- Theatrical poster
- Directed by: Rob Williams
- Written by: Rob Williams
- Produced by: Rodney Johnson (producer) Rob Williams (producer) Roger D. Johnson, Michael NgTang and Christopher Patrino (executive producers)
- Starring: Tom Goss Scott Sell
- Cinematography: Paul D. Hart
- Edited by: Mike Jefferson Justice
- Music by: Jake Monaco
- Production company: Guest House Films
- Release date: July 1, 2014;
- Country: United States
- Language: English

= Out to Kill =

Out to Kill is a 2014 film written and directed by independent filmmaker Rob Williams, who has made a name for himself in the gay genre.
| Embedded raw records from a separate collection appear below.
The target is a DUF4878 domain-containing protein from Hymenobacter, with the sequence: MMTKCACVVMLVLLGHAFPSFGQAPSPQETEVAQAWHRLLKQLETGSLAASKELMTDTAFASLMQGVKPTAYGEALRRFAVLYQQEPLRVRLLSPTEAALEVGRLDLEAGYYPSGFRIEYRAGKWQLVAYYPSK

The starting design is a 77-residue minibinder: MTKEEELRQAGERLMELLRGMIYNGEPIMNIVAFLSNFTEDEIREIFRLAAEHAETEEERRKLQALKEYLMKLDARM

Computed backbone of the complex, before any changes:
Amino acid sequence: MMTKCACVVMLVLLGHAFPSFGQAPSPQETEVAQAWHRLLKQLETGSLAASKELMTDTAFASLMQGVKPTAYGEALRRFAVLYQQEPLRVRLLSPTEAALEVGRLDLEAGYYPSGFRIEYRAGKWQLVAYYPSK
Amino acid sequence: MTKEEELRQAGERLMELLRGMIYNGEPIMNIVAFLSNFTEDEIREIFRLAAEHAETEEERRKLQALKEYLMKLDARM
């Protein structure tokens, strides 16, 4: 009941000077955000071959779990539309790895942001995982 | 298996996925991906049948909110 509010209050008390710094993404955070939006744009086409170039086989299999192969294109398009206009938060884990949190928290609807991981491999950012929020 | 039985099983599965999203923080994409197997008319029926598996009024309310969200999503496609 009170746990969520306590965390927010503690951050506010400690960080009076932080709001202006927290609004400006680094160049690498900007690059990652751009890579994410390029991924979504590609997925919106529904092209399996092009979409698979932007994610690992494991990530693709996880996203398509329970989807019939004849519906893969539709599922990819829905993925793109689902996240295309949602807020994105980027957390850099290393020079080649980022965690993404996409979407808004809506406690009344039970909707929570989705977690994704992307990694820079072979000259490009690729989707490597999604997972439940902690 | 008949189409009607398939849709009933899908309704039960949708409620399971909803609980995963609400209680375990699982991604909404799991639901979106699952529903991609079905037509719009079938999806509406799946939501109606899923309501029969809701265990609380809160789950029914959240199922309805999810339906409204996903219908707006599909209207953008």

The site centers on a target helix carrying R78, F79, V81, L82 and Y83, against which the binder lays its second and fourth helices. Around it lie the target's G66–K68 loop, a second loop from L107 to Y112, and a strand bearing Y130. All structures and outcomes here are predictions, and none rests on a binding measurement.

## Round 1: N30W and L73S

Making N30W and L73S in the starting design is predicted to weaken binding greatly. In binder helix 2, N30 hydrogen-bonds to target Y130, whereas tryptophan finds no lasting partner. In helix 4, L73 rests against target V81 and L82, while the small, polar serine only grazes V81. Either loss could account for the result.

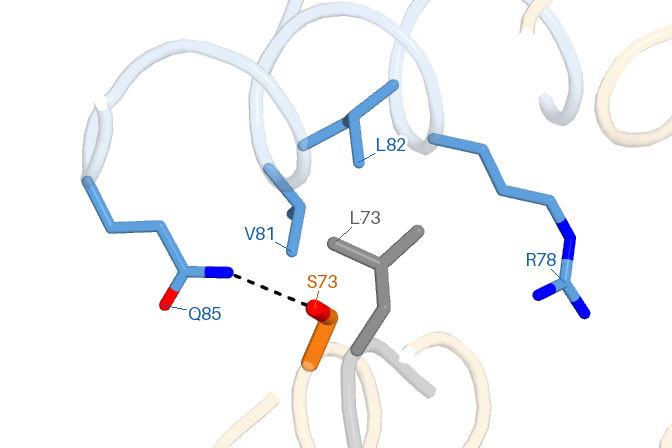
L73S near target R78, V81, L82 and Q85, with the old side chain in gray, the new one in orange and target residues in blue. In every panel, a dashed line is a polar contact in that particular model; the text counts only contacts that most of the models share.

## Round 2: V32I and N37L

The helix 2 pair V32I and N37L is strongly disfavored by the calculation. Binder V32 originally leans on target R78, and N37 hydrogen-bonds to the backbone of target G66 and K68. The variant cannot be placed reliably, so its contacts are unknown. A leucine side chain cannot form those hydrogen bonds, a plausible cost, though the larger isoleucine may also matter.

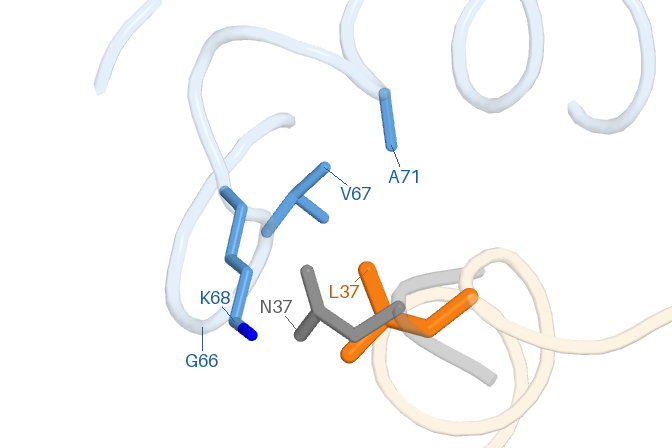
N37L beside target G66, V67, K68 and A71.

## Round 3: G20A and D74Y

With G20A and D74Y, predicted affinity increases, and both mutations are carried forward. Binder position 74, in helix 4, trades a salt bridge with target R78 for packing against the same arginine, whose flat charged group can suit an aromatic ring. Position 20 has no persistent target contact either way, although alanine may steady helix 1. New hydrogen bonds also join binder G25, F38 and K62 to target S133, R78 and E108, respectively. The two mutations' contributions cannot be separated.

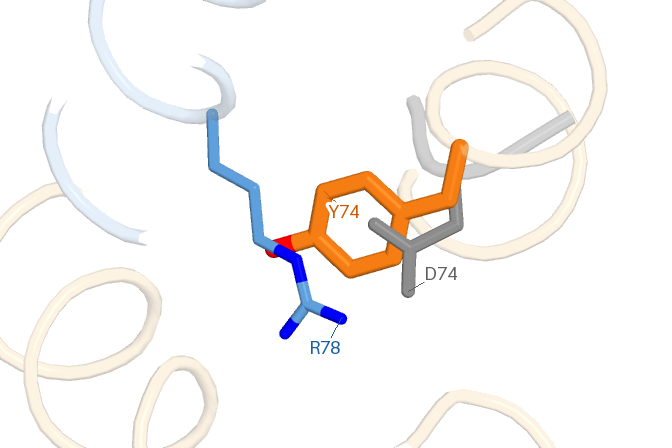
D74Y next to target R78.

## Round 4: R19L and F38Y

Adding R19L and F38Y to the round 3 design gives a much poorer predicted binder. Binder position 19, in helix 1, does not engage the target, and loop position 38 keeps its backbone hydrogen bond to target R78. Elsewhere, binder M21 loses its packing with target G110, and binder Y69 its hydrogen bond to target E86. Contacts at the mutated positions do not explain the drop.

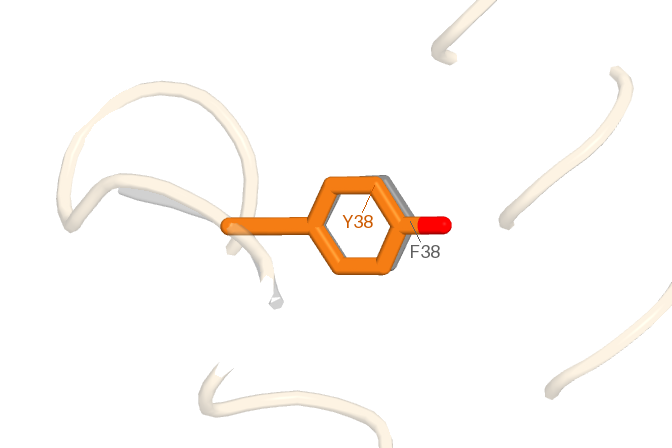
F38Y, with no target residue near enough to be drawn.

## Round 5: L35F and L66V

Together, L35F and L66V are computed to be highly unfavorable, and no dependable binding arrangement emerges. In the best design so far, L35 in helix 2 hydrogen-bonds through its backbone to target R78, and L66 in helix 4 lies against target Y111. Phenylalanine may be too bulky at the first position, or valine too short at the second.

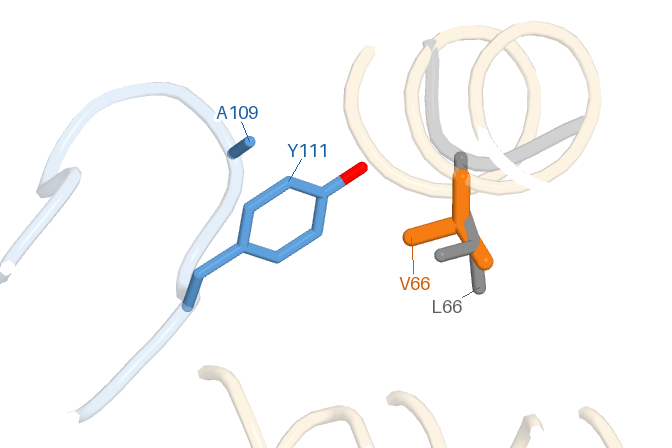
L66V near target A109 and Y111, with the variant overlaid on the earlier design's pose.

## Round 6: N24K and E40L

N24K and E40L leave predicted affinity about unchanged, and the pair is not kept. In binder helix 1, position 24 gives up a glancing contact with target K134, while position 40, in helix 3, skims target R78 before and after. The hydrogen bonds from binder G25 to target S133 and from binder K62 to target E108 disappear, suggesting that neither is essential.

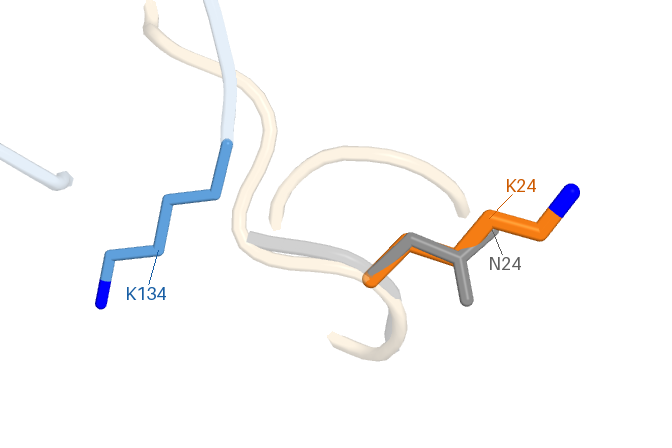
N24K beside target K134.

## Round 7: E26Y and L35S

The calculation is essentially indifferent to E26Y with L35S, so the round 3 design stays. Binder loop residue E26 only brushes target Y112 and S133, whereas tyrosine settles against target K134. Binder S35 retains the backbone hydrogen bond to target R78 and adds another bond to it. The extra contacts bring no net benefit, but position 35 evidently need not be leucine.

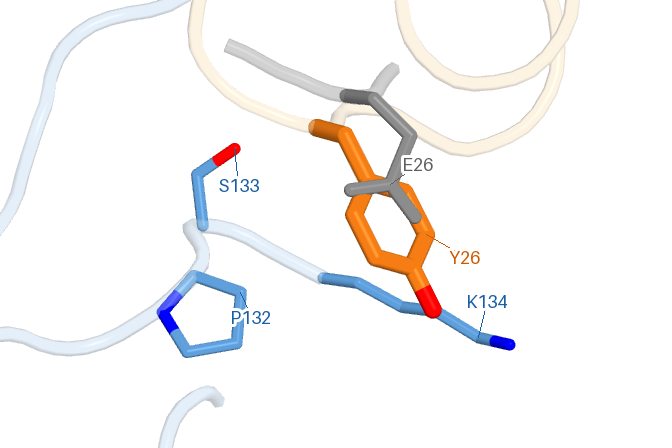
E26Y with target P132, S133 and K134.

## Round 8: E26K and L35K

It was produced by GHF Films Productions and released on Guest House Films.

==Synopsis==
Out to Kill is a gay-themed film with a "whodunit" murder plot. Gay private investigator Jim Noble (played by Scott Sell) moves into a loft complex in Tampa, to find his first case literally right outside his door – the corpse of one of his neighbors, Justin Jaymes (played by out up-and-coming singer Tom Goss in his film debut), floating in the pool right in the middle of the complex's courtyard. When he is hired to solve the crime, Jim quickly learns that everyone in the complex has secrets, and that someone was willing to kill to keep their secrets hidden.

==Cast==
- Tom Goss as Justin Jaymes
- Scott Sell as Jim Noble
- Rob Moretti as Gene Sherman
- Christopher Patrino as Henry Rutherford
- Mark Strano as Vic Barnaby
- Lee Williams as Steve
- Nicolas Burgos	as Stephen
- Christopher Cutillo as Steven
- Jeffrey Klein as Mikal Birdwell
- Aaron Quick Nelson as Lamar
- Joey Panek as Frederico
- Michael Kenneth Fahr as Ted
- Karleigh Chase	as Ann Fitzsimmons
- Mark Manning as Patrick Mason

==Screenings and awards==
Out to Kill has been shown at the Tampa International Gay & Lesbian Film Festival, qFLIXphiladelphia, the Kansas City LGBT Film Festival, and the North Carolina Gay & Lesbian Film Festival. It won First Prize, Alternative Spirit Award (LGBTQ) Feature, at the Rhode Island International Film Festival. It has also toured internationally at the Korea Queer Film Festival and the KASHISH Mumbai International Queer Film Festival.